Ilyas Talha, Lee Jonghoon, Won Okjae, Jeong Yongchae, Kim Hyongsuk
Division of Electronics and Information Engineering, Jeonbuk National University, Jeonju-si, Republic of Korea.
Core Research Institute of Intelligent Robots, Jeonbuk National University, Jeonju-si, Republic of Korea.
Front Plant Sci. 2023 Aug 9;14:1234616. doi: 10.3389/fpls.2023.1234616. eCollection 2023.
Recent developments in deep learning-based automatic weeding systems have shown promise for unmanned weed eradication. However, accurately distinguishing between crops and weeds in varying field conditions remains a challenge for these systems, as performance deteriorates when applied to new or different fields due to insignificant changes in low-level statistics and a significant gap between training and test data distributions. In this study, we propose an approach based on unsupervised domain adaptation to improve crop-weed recognition in new, unseen fields. Our system addresses this issue by learning to ignore insignificant changes in low-level statistics that cause a decline in performance when applied to new data. The proposed network includes a segmentation module that produces segmentation maps using labeled (training field) data while also minimizing entropy using unlabeled (test field) data simultaneously, and a discriminator module that maximizes the confusion between extracted features from the training and test farm samples. This module uses adversarial optimization to make the segmentation network invariant to changes in the field environment. We evaluated the proposed approach on four different unseen (test) fields and found consistent improvements in performance. These results suggest that the proposed approach can effectively handle changes in new field environments during real field inference.

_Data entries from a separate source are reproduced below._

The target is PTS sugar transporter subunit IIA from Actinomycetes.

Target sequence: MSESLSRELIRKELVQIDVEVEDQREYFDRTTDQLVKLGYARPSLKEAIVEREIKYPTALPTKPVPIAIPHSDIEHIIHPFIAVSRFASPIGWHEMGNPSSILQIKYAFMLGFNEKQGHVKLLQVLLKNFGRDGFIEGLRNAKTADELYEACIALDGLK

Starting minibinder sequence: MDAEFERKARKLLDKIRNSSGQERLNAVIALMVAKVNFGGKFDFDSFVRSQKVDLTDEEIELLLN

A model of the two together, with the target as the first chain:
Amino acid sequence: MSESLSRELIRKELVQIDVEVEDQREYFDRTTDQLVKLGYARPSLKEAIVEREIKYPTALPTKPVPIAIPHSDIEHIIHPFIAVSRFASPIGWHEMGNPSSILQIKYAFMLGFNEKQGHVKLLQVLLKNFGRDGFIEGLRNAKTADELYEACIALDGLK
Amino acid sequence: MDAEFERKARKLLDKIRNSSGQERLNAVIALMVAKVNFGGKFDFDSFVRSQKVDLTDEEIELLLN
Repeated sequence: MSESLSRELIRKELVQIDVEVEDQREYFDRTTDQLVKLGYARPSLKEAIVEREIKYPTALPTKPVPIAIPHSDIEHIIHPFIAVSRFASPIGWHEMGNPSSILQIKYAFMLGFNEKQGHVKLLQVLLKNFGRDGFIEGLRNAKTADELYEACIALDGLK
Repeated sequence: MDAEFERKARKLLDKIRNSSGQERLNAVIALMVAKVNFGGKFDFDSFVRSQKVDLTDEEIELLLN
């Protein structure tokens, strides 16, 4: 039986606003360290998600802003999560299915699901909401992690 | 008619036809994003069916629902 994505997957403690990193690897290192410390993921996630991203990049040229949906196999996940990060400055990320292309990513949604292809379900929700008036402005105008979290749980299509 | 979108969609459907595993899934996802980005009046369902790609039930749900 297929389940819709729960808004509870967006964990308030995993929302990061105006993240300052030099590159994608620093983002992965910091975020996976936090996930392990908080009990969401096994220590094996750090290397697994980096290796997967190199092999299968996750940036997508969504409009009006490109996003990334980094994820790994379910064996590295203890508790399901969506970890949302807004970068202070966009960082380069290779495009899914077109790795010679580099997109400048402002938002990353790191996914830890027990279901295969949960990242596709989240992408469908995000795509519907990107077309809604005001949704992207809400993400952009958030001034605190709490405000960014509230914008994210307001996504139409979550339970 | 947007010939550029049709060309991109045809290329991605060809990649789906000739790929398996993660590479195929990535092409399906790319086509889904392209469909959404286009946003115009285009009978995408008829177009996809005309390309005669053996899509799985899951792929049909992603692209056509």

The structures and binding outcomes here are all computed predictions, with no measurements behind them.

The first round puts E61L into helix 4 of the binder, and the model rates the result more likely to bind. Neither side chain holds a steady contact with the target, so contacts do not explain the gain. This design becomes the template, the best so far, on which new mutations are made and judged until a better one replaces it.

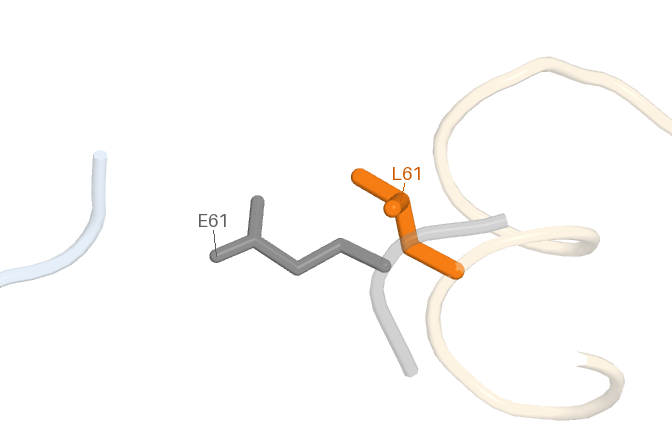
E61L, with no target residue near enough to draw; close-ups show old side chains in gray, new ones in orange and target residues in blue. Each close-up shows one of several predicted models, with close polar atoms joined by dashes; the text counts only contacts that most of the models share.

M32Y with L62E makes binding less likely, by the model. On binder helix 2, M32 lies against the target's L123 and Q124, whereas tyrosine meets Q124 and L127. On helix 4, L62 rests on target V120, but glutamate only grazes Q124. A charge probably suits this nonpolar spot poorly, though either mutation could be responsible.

基于深度学习的自动除草系统的最新进展显示出在无人除草方面的潜力。然而,在不同的田间条件下准确区分作物和杂草对这些系统来说仍然是一个挑战,因为当应用于新的或不同的田地时,由于低层次统计数据的微小变化以及训练数据和测试数据分布之间的显著差距,系统性能会下降。在本研究中,我们提出了一种基于无监督域适应的方法,以提高在新的、未见过的田地里对作物和杂草的识别能力。我们的系统通过学习忽略低层次统计数据中的微小变化来解决这个问题,这些变化在应用于新数据时会导致性能下降。所提出的网络包括一个分割模块,该模块使用标记的(训练田地)数据生成分割图,同时使用未标记的(测试田地)数据最小化熵,以及一个判别器模块,该模块最大化从训练农场样本和测试农场样本中提取的特征之间的混淆度。该模块使用对抗优化使分割网络对田间环境的变化具有不变性。我们在四个不同的未见过的(测试)田地上评估了所提出的方法,发现性能有持续的提升。这些结果表明,所提出的方法在实际田间推理过程中能够有效地应对新田间环境的变化。